During the trip, your editor thought, “wouldn’t it be interesting to have a GPS that would show you where you are on the path you have chosen, but also show you where you would be had you chosen another path. A counterfactual GPS!”

But how would this fanciful counterfactual GPS know how long it would take you on the other route? Assuming some kind of large-scale participatory program, all GPSes could send back anonymous information about where they are and how fast they are going. In essence, the counterfactual GPS could just pick a car that is taking the other route, follow it on the other path, and display its position on your GPS, complete with nagging message (as above). It is not unlike choosing a person in another line at the grocery store to see what would have happened if you did not choose the line you did.

And what if nobody else is going to the same destination? Not a problem. Once the ‘followed’ car turns off the route, the counterfactual GPS picks another car to follow.

And what if you feel that you can drive faster than some random car that is traveling on the other route? Not a problem, the counterfactual GPS can sample all the cars traveling a piece of the route and pick one whose speed relative to other cars on its route is the same as your observed speed relative to other cars on your route.

And what if hardly anybody is driving at all when you are traveling? Again, not a problem. As soon as you indicate the two routes, the counterfactual GPS will start collecting statistics on both of them, in order to form up-to-the-minute estimates of how fast traffic is moving on each stretch of the route.

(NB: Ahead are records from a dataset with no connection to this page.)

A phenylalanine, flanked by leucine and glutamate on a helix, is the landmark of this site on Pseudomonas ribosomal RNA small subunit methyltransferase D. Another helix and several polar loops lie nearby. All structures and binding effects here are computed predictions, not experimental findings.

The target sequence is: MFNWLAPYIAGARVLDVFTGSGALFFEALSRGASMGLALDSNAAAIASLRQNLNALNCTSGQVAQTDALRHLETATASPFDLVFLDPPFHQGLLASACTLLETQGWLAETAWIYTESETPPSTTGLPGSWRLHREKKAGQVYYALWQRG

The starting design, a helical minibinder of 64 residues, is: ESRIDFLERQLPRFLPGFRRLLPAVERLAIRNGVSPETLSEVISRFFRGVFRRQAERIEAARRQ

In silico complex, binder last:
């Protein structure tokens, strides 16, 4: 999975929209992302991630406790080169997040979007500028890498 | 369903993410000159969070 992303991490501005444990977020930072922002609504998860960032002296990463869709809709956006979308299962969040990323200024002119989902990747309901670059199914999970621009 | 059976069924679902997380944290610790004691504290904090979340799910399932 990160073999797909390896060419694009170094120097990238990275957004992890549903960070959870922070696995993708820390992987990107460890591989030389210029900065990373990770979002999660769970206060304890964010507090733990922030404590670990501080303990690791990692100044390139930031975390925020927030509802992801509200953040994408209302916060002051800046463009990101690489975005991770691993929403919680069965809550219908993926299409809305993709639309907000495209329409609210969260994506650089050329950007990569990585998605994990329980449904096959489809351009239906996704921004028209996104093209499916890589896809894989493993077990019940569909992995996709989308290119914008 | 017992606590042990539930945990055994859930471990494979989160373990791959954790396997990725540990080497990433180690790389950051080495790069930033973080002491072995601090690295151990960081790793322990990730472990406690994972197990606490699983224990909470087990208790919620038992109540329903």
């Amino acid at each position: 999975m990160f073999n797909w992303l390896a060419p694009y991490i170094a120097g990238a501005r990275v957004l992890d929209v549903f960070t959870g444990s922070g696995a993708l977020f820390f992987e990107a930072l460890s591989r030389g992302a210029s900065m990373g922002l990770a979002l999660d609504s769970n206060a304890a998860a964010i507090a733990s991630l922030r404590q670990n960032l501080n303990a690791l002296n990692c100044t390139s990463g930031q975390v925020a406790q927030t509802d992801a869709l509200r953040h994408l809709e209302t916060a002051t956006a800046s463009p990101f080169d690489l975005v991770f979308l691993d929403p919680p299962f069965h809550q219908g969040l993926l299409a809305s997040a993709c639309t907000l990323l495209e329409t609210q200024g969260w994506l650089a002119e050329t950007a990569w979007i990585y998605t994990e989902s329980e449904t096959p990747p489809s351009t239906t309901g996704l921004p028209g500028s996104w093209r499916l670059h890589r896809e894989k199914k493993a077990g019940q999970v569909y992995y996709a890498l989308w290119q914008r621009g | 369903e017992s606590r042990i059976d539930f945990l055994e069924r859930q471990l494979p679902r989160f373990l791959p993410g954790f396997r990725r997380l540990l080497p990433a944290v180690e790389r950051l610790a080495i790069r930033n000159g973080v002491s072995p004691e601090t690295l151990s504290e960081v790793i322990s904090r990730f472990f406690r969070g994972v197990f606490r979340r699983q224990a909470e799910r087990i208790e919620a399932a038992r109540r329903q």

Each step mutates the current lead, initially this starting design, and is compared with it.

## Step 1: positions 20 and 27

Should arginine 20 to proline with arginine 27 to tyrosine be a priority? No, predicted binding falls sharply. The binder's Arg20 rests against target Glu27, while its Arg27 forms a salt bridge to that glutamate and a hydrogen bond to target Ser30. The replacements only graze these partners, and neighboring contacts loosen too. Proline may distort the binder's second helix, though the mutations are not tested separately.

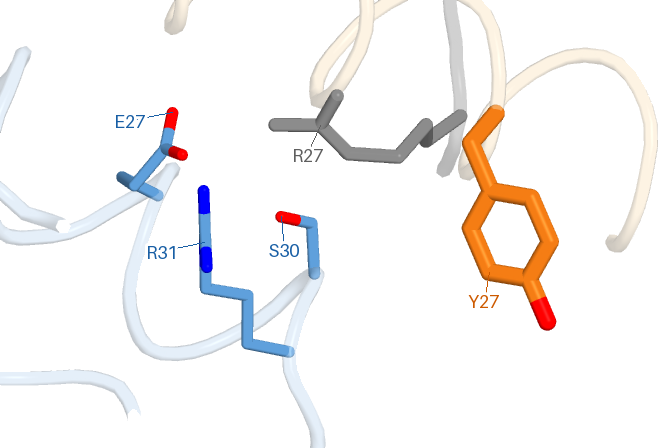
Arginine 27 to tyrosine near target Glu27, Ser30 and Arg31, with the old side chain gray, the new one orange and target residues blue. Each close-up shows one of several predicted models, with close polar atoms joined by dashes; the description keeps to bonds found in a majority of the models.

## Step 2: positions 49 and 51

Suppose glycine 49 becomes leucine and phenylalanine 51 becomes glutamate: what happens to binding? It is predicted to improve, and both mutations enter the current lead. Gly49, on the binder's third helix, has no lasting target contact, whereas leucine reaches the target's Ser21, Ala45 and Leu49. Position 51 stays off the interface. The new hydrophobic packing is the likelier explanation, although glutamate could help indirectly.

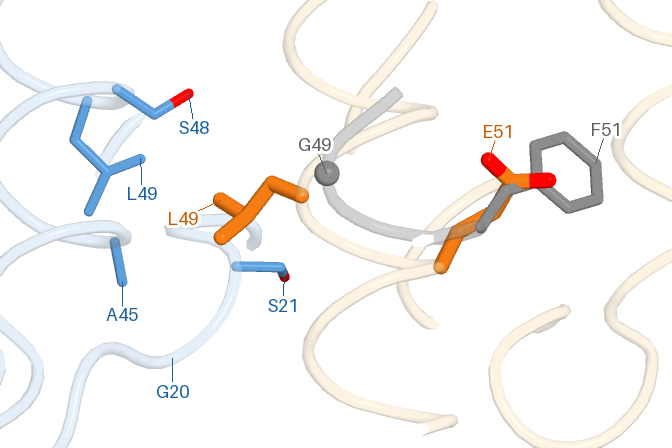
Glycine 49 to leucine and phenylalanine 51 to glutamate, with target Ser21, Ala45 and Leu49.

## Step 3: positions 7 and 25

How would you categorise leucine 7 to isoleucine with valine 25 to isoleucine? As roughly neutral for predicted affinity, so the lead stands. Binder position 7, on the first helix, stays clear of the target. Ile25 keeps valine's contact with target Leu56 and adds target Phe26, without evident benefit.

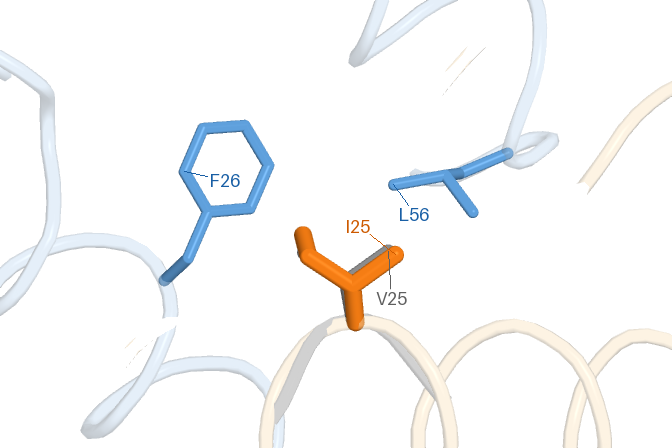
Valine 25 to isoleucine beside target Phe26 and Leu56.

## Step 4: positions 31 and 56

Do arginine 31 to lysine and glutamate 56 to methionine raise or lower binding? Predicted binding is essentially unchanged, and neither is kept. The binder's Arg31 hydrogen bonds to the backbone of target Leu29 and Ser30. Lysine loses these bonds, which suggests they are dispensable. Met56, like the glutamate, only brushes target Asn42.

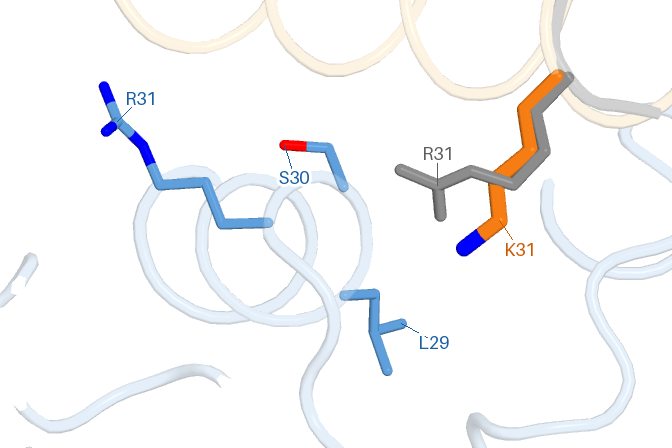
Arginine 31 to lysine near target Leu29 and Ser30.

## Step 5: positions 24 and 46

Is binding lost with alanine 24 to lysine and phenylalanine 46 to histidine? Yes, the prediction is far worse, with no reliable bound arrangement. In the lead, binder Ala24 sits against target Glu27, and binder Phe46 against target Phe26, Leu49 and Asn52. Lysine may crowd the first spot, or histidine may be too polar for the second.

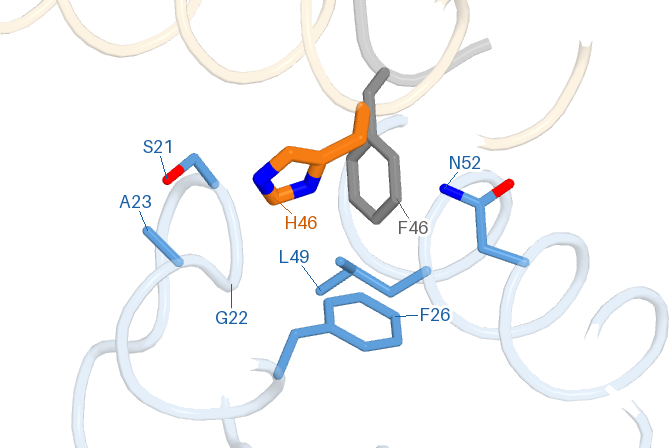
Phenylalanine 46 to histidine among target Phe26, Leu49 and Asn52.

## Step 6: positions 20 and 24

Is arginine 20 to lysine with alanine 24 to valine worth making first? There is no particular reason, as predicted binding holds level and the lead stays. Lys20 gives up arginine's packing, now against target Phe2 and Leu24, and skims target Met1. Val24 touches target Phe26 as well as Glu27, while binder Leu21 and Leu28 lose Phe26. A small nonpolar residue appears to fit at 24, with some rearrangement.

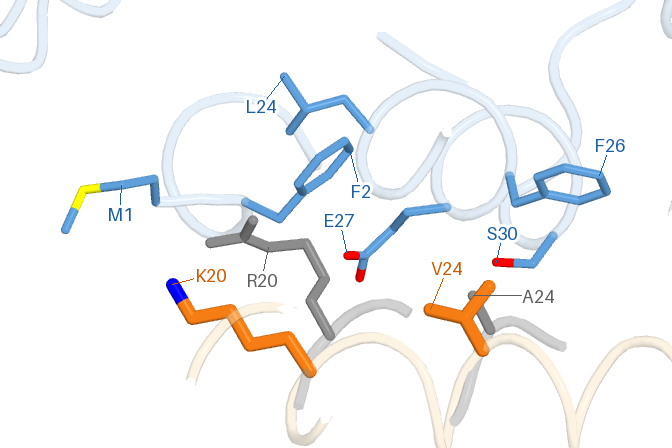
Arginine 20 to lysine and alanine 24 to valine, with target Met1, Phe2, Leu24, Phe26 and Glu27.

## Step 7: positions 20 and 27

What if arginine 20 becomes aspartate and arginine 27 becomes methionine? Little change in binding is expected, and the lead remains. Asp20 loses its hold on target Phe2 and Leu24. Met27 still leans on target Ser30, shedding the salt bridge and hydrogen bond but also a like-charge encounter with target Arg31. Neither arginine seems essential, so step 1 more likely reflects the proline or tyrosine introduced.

A counterfactual GPS would be more fun than educational, but it could improve the decision making of those who use it. That is, it could teach you whether it is a good idea or a bad idea to ignore the advice of the GPS.

When this was brought up at one of the famous and daily Yahoo Research lunches, Sharad begged to differ, saying that such a device would cause people to persist in their false belief that they are better at route planning than GPSes. Sharad reasoned (and he may correct us if we are wrong) that if the GPS is correct 60% of the times you disagreed with it, then it may be a long time before you realize that it is right more often than you are, and that your coincidental lucky streaks of beating it on occasion would only serve to make you think that you’ve identified special instances in which you have privileged information (even though such instances may be purely due to chance). In short, the counterfactual GPS could induce one to overfit the situation and engage in “probability matching” (deciding to trust the GPS 60% of the time) instead of always trusting it (the quote rational unquote thing to do).

Your editor supposes that if the counterfactual GPS kept long-term statistics, and then used onboard copies of R and ggplot2 to render and email out reports, such reports could help these people who are not good at trial-by-trial learning.

Like Sharad, your editor feels that people would be much more often right than wrong by trusting GPSes or mapping software. However, still, in 2010, there is information that can be profitably exploited, and with enough feedback, people might be able to outperform the GPS. For instance, if one sees an oil tanker on its side on the suggested route, it is likely that the GPS doesn’t know about this, making it is a good idea to go another way. (Sharad says in such cases, everyone will seek a detour, so staying put may be wisest).

What do you think, dear Decision Science News readers?

Would a counterfactual GPS make people better decision makers because it can teach people when and when not to trust the GPS? Or would it not make people better decision makers because it would encourage folks to believe they can eventually outsmart it (just as many people believe they’ll eventually outsmart the craps table or the stock market)?